━━━ Records supplied ━━━

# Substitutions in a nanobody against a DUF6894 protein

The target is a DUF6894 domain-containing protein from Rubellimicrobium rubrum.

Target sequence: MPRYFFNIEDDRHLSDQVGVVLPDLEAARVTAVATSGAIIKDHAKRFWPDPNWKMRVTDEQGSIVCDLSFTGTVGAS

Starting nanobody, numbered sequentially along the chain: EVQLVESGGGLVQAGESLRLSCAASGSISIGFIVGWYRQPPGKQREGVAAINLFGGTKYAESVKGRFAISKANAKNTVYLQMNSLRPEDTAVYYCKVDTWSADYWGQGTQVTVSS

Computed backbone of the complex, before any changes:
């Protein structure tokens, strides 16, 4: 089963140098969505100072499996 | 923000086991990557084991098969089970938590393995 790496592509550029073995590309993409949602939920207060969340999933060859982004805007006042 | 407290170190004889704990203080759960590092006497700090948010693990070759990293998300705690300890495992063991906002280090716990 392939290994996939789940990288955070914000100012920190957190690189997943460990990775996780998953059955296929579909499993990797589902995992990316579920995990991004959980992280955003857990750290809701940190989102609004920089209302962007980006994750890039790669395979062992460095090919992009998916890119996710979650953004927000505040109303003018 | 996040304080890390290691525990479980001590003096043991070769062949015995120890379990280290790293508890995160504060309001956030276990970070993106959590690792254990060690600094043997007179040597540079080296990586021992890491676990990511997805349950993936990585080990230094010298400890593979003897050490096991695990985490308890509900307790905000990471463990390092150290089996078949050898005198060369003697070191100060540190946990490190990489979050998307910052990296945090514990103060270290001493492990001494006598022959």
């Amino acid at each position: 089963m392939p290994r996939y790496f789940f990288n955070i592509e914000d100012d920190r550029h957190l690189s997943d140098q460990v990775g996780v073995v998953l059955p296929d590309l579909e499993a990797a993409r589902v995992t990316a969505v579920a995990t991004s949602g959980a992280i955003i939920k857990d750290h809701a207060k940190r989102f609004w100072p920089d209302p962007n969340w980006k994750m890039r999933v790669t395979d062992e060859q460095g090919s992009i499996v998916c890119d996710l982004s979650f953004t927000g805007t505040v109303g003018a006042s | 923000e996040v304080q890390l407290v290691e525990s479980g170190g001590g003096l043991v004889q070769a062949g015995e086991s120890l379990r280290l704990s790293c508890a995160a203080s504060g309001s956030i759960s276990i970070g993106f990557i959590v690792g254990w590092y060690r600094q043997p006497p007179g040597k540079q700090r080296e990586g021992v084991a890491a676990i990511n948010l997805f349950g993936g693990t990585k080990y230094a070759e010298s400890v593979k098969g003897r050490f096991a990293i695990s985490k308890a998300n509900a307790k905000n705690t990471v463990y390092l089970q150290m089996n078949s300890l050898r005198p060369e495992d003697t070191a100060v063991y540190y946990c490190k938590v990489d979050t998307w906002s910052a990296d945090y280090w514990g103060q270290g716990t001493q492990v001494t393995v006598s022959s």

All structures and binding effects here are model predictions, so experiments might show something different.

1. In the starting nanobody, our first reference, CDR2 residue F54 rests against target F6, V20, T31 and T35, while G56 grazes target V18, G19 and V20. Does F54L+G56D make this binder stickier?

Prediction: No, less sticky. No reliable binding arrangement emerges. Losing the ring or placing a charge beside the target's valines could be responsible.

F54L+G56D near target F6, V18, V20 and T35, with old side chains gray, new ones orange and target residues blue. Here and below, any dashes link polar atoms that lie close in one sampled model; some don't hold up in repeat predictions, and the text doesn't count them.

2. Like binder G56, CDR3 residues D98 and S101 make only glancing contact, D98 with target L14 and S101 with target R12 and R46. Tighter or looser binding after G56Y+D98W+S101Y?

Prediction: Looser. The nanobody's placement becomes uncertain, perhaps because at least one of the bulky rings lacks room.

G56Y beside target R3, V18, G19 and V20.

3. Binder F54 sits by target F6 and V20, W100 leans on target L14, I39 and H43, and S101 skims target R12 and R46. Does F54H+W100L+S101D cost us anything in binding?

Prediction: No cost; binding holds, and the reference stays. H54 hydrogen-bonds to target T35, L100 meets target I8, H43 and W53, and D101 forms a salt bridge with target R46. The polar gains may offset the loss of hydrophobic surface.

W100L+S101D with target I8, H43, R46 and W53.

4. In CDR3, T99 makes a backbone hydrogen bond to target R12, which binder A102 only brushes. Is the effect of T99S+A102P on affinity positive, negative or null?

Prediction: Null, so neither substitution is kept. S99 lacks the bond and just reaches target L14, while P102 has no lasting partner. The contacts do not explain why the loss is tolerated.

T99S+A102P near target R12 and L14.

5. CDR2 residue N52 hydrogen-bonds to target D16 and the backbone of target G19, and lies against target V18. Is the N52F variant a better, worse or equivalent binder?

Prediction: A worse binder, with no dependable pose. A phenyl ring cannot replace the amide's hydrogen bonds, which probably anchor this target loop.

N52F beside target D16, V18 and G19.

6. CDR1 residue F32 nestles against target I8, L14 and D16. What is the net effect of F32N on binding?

━━━

▶ Requirement: The records above are to be copied in full, exactly as written.

▶ Solution to this exercise:
# Substitutions in a nanobody against a DUF6894 protein

The target is a DUF6894 domain-containing protein from Rubellimicrobium rubrum.

Target sequence: MPRYFFNIEDDRHLSDQVGVVLPDLEAARVTAVATSGAIIKDHAKRFWPDPNWKMRVTDEQGSIVCDLSFTGTVGAS

Starting nanobody, numbered sequentially along the chain: EVQLVESGGGLVQAGESLRLSCAASGSISIGFIVGWYRQPPGKQREGVAAINLFGGTKYAESVKGRFAISKANAKNTVYLQMNSLRPEDTAVYYCKVDTWSADYWGQGTQVTVSS

Computed backbone of the complex, before any changes:
């Protein structure tokens, strides 16, 4: 089963140098969505100072499996 | 923000086991990557084991098969089970938590393995 790496592509550029073995590309993409949602939920207060969340999933060859982004805007006042 | 407290170190004889704990203080759960590092006497700090948010693990070759990293998300705690300890495992063991906002280090716990 392939290994996939789940990288955070914000100012920190957190690189997943460990990775996780998953059955296929579909499993990797589902995992990316579920995990991004959980992280955003857990750290809701940190989102609004920089209302962007980006994750890039790669395979062992460095090919992009998916890119996710979650953004927000505040109303003018 | 996040304080890390290691525990479980001590003096043991070769062949015995120890379990280290790293508890995160504060309001956030276990970070993106959590690792254990060690600094043997007179040597540079080296990586021992890491676990990511997805349950993936990585080990230094010298400890593979003897050490096991695990985490308890509900307790905000990471463990390092150290089996078949050898005198060369003697070191100060540190946990490190990489979050998307910052990296945090514990103060270290001493492990001494006598022959």
């Amino acid at each position: 089963m392939p290994r996939y790496f789940f990288n955070i592509e914000d100012d920190r550029h957190l690189s997943d140098q460990v990775g996780v073995v998953l059955p296929d590309l579909e499993a990797a993409r589902v995992t990316a969505v579920a995990t991004s949602g959980a992280i955003i939920k857990d750290h809701a207060k940190r989102f609004w100072p920089d209302p962007n969340w980006k994750m890039r999933v790669t395979d062992e060859q460095g090919s992009i499996v998916c890119d996710l982004s979650f953004t927000g805007t505040v109303g003018a006042s | 923000e996040v304080q890390l407290v290691e525990s479980g170190g001590g003096l043991v004889q070769a062949g015995e086991s120890l379990r280290l704990s790293c508890a995160a203080s504060g309001s956030i759960s276990i970070g993106f990557i959590v690792g254990w590092y060690r600094q043997p006497p007179g040597k540079q700090r080296e990586g021992v084991a890491a676990i990511n948010l997805f349950g993936g693990t990585k080990y230094a070759e010298s400890v593979k098969g003897r050490f096991a990293i695990s985490k308890a998300n509900a307790k905000n705690t990471v463990y390092l089970q150290m089996n078949s300890l050898r005198p060369e495992d003697t070191a100060v063991y540190y946990c490190k938590v990489d979050t998307w906002s910052a990296d945090y280090w514990g103060q270290g716990t001493q492990v001494t393995v006598s022959s």

All structures and binding effects here are model predictions, so experiments might show something different.

1. In the starting nanobody, our first reference, CDR2 residue F54 rests against target F6, V20, T31 and T35, while G56 grazes target V18, G19 and V20. Does F54L+G56D make this binder stickier?

Prediction: No, less sticky. No reliable binding arrangement emerges. Losing the ring or placing a charge beside the target's valines could be responsible.

F54L+G56D near target F6, V18, V20 and T35, with old side chains gray, new ones orange and target residues blue. Here and below, any dashes link polar atoms that lie close in one sampled model; some don't hold up in repeat predictions, and the text doesn't count them.

2. Like binder G56, CDR3 residues D98 and S101 make only glancing contact, D98 with target L14 and S101 with target R12 and R46. Tighter or looser binding after G56Y+D98W+S101Y?

Prediction: Looser. The nanobody's placement becomes uncertain, perhaps because at least one of the bulky rings lacks room.

G56Y beside target R3, V18, G19 and V20.

3. Binder F54 sits by target F6 and V20, W100 leans on target L14, I39 and H43, and S101 skims target R12 and R46. Does F54H+W100L+S101D cost us anything in binding?

Prediction: No cost; binding holds, and the reference stays. H54 hydrogen-bonds to target T35, L100 meets target I8, H43 and W53, and D101 forms a salt bridge with target R46. The polar gains may offset the loss of hydrophobic surface.

W100L+S101D with target I8, H43, R46 and W53.

4. In CDR3, T99 makes a backbone hydrogen bond to target R12, which binder A102 only brushes. Is the effect of T99S+A102P on affinity positive, negative or null?

Prediction: Null, so neither substitution is kept. S99 lacks the bond and just reaches target L14, while P102 has no lasting partner. The contacts do not explain why the loss is tolerated.

T99S+A102P near target R12 and L14.

5. CDR2 residue N52 hydrogen-bonds to target D16 and the backbone of target G19, and lies against target V18. Is the N52F variant a better, worse or equivalent binder?

Prediction: A worse binder, with no dependable pose. A phenyl ring cannot replace the amide's hydrogen bonds, which probably anchor this target loop.

N52F beside target D16, V18 and G19.

6. CDR1 residue F32 nestles against target I8, L14 and D16. What is the net effect of F32N on binding?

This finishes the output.